In accordance with the regulations, the entrance gates of the primary school and the high school were designed separately. Both the limited area of the plot, and the need to separate these areas of use and entrance, constituted the most challenging aspects of the project, requiring all sets of relationships to be resolved with a more complicated architectural approach.
In order to maximise the use of daylight and natural ventilation, all main areas of use are located above ground. Secondary areas, indoor sports activities and common gathering areas are spread over the first and second basement floors, with the aim of providing natural ventilation and natural light to some of the main functions in these areas.
Both light and fresh air are brought to the basement floors through automated wings that are sensitive to carbon dioxide, as well as light through light wells, skylights and sun tunnels.
In the mass layout, such parameters as maximum daylight, negative effects of the prevailing wind, arrangement of all main uses above ground, and supply of sufficient open areas of use were evaluated. The buildings are located on the eastern-western side of the plot while the southern side is left empty, thus creating a central courtyard that can receive daylight. On the northern side, a learning centre with a glass façade is located. In this way, both the intensity of north winds affecting the central courtyard was reduced, and the façades of the student centre could be made in glass, completely, thanks to the neutral northern light.
Electricity generated by PV solar panels placed on the roof is transferred to student charging stations via floor panels. The aim is to raise the students’ awareness with respect to the utilisation of reusable energy. Indicators integrated with the PV floor panels, displaying information on the electrical energy produced, were positioned in the corridors of classrooms in such a way that they are visible to the students. Walls where these interior panels are located have been turned into objects of interior design with the use of various graphic design visuals.

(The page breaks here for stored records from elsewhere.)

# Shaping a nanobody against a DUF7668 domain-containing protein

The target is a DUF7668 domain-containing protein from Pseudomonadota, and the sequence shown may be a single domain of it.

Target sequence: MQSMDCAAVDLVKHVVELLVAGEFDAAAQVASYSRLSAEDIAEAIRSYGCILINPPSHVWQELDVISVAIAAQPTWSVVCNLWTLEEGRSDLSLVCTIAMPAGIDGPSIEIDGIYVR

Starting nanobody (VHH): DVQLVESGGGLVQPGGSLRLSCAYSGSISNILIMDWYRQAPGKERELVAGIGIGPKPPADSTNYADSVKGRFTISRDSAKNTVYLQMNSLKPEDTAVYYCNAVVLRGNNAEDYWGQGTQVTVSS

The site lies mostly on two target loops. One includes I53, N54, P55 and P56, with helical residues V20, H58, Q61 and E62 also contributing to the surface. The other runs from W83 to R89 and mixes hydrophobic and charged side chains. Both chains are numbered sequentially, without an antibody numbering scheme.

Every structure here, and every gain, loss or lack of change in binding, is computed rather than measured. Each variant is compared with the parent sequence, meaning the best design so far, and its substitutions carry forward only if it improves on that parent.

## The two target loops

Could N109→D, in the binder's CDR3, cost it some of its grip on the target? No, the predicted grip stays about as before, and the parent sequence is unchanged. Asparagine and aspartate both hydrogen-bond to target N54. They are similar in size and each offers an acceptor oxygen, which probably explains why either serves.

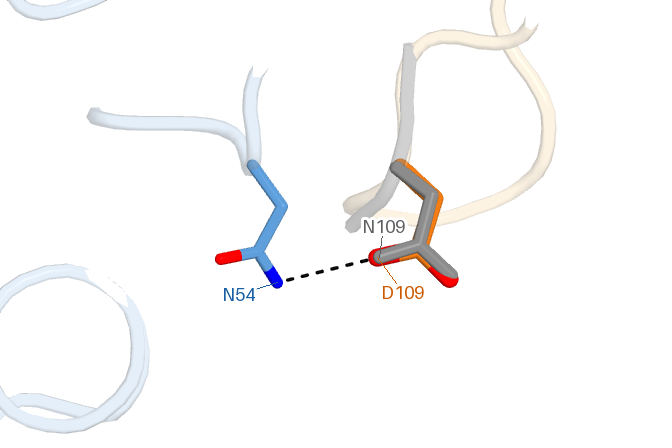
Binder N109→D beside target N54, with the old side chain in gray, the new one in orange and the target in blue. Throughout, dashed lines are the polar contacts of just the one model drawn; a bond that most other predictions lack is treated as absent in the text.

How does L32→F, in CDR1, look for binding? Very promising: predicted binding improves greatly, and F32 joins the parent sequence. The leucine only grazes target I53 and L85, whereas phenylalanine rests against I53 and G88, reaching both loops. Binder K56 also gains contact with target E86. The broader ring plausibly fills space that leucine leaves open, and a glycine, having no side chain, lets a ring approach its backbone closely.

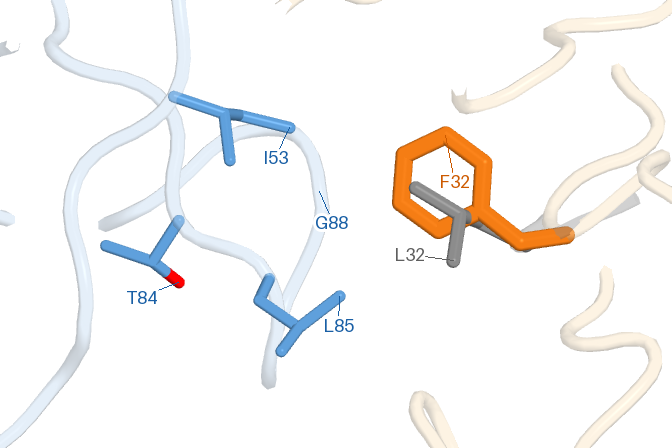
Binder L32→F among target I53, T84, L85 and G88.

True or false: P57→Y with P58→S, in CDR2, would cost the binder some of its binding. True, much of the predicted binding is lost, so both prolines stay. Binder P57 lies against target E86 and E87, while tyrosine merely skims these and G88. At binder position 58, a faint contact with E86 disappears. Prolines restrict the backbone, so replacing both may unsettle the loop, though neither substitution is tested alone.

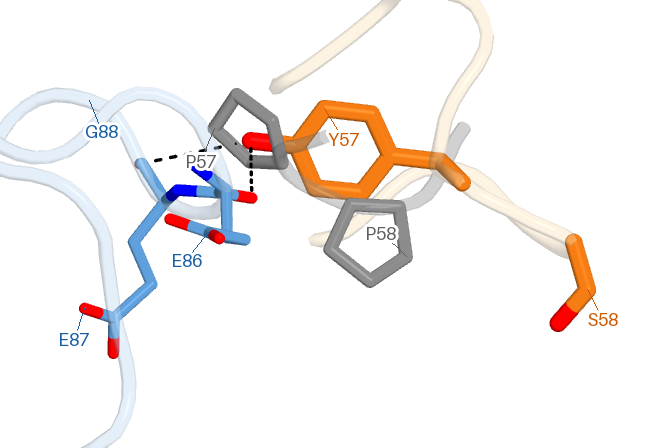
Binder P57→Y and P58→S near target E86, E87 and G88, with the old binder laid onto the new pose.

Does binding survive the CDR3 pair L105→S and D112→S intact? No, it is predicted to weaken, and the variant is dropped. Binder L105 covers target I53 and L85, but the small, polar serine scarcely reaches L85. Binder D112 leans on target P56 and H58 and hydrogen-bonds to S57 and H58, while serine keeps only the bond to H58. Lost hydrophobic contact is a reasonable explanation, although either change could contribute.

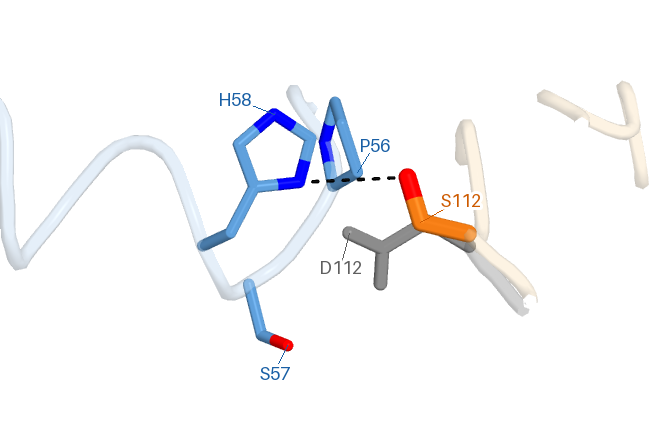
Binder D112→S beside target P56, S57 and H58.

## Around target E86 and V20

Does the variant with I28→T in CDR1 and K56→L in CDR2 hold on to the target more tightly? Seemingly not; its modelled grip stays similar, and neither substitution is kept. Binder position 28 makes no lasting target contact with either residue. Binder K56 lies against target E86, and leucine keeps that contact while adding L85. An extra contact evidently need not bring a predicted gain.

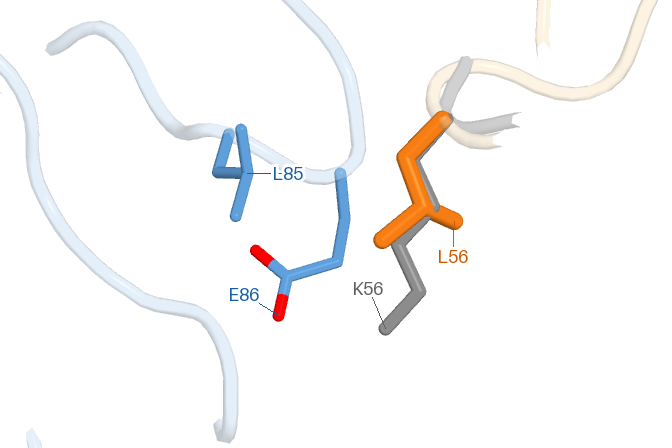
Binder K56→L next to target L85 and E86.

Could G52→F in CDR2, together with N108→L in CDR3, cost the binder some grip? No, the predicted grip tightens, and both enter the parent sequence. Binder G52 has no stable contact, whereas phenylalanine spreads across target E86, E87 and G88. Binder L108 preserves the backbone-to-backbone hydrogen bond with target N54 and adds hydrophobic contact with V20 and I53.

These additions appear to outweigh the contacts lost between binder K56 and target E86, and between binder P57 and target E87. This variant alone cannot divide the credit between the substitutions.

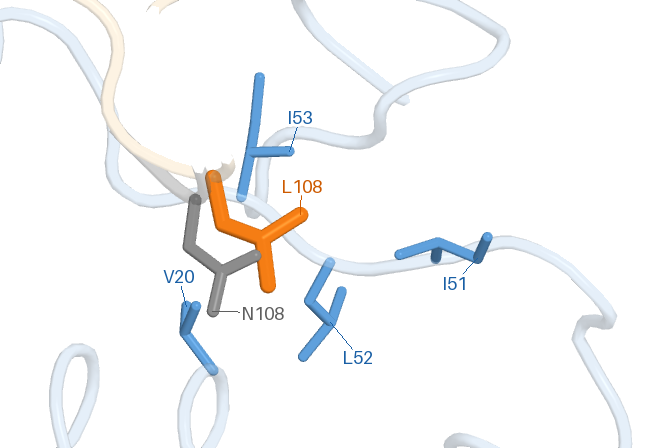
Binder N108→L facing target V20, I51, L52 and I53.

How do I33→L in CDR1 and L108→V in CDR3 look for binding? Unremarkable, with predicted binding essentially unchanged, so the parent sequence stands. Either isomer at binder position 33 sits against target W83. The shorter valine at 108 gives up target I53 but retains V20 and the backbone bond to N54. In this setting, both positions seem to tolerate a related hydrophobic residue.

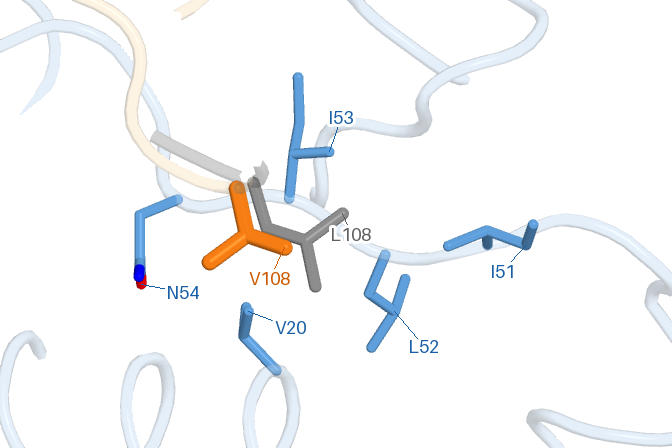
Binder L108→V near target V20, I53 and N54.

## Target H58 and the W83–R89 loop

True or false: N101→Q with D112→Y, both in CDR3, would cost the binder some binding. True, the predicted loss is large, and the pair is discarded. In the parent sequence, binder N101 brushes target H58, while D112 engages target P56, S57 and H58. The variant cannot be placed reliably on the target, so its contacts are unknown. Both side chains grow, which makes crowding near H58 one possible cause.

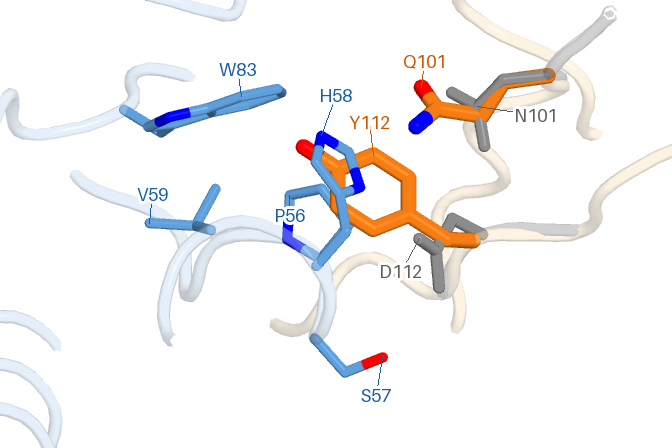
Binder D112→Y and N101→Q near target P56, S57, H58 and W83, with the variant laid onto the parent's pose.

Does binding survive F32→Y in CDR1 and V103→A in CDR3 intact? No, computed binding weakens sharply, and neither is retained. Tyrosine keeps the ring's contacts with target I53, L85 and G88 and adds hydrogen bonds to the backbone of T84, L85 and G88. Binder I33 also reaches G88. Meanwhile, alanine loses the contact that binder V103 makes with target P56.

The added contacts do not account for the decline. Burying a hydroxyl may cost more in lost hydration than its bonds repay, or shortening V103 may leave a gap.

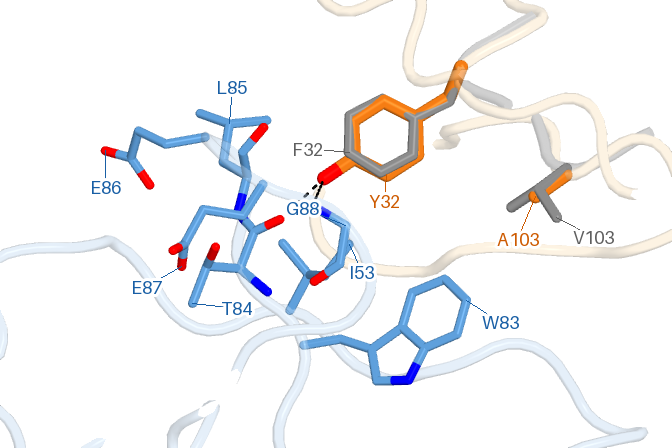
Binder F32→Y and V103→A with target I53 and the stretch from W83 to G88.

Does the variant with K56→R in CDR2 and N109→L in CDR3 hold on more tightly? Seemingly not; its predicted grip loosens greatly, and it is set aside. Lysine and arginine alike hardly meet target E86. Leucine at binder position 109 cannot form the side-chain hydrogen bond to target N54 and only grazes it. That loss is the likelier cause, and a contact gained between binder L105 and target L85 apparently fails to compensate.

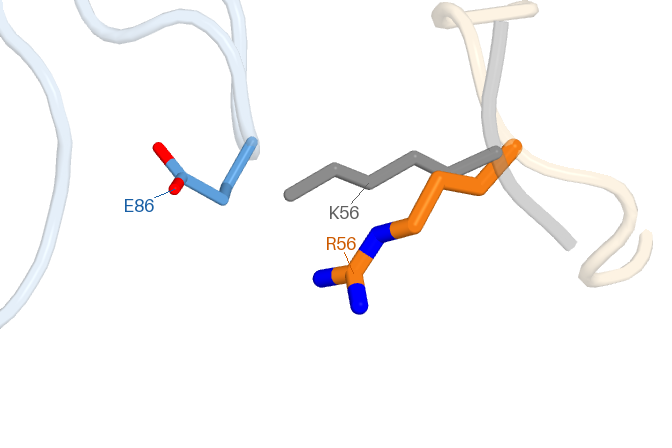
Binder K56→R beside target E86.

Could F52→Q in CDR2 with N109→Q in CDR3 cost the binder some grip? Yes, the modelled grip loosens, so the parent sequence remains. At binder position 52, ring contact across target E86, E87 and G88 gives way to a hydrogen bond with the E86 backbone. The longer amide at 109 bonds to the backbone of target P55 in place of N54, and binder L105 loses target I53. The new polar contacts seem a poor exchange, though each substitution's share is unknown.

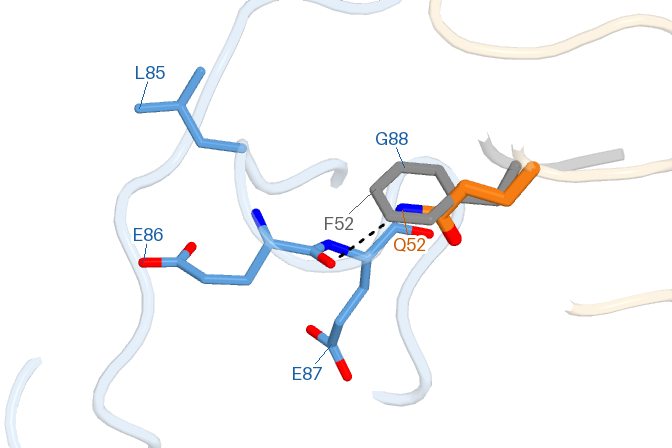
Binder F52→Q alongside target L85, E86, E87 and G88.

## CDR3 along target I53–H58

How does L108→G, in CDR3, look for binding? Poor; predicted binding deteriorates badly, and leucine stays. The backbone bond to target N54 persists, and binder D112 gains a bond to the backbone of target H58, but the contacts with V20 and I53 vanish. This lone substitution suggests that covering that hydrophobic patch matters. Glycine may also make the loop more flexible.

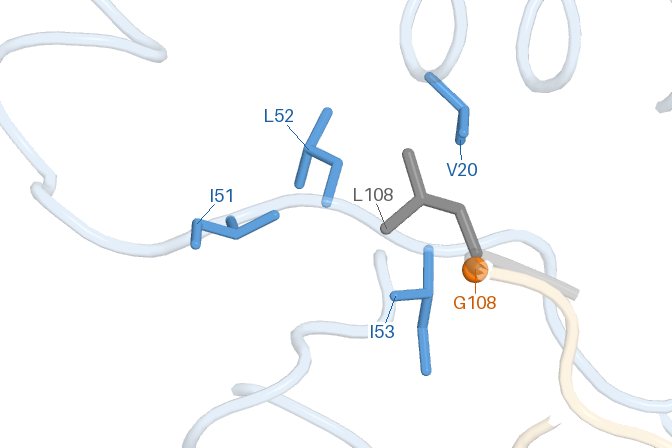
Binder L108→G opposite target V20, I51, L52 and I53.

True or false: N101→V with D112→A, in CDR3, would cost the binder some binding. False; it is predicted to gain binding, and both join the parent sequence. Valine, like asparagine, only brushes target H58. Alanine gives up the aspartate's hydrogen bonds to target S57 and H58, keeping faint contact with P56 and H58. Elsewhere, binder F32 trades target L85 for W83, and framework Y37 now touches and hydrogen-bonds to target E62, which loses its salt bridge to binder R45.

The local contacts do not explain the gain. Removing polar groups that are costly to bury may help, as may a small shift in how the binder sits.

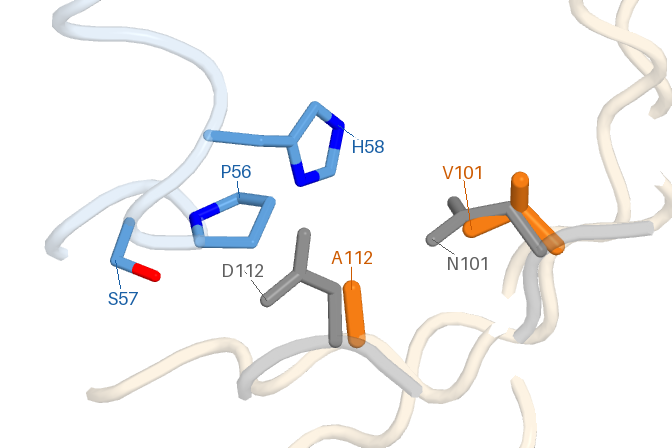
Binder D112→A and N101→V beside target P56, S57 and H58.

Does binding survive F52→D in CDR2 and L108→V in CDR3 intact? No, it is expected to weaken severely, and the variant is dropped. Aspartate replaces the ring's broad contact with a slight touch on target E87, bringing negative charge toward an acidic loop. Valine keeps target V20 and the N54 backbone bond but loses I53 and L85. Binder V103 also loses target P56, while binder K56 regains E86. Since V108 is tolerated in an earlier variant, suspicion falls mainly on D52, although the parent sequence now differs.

Panels placed on the façade for solar control reduced the mechanical load by enabling more efficient use of energy in indoor mechanical calculations.
Experiences gained at the time of the pandemic during the project development process were particularly effective in forced and natural ventilation, and cooling decisions, also in determining the character of façade. In this sense, transom windows were used on the façade of each classroom unit, one being at the bottom and the other at the top. These windows are controlled by remote controls and provide natural ventilation when desired. Within the scope of measures taken due to the pandemic, natural ventilation to for each unit has been an important criterion.
On the roof of the indoor sports hall and indoor pool, different structural beam systems were compared in statical terms. The prefabricated slab system was chosen with respect to cost, ease of manufacturing, light unit weight, and no extra load on the building.
The library building, one of the most important buildings of the campus, was constructed with an integrated shell system in terms of engineering. While the façade and the ceiling of the building were designed as a steel load-bearing structure, a gross void was created inside the space without any additional structure. The main approach in the design of this mass was based on architectural and static decisions to emphasise the notion that the space is not actually an area, but a volume. The entire façade and roof structural system was covered with wood to create a solution in acoustics. Without disturbing the continuity in the areas of use developed on the ground floor within the space, smaller functions of use were created with flying chambers carried by the ceiling. The flying planetarium, which also stands as a secondary closed volume within the entire volume, was designed to help users experience the change in the perception of the volume.
Aiming to raise young people with an investigative, sensitive, and globally conscious drive, who will contribute to intercultural understanding all over the world, the institution attaches importance to environmentally sensitive architectural approach for the design of the campus. Solutions were produced both to instill environmental awareness in students, and to utilize energy efficient use of resources.
The roof of the school’s ground floor is designed as a green roof. This roof slab is linked to the ground by a ramp, and at this point, it is connected to another green area. In this way, the use of green areas is created in such a way that even the students on the first floor can access it within a short distance without any interruptions.
The densely wooded area on the west side of the site is reserved for various social activities. Here, a small orchard for students to get acquainted with harvesting, walking paths amongst trees, an outdoor sports field, and viewing and recreation elements are located.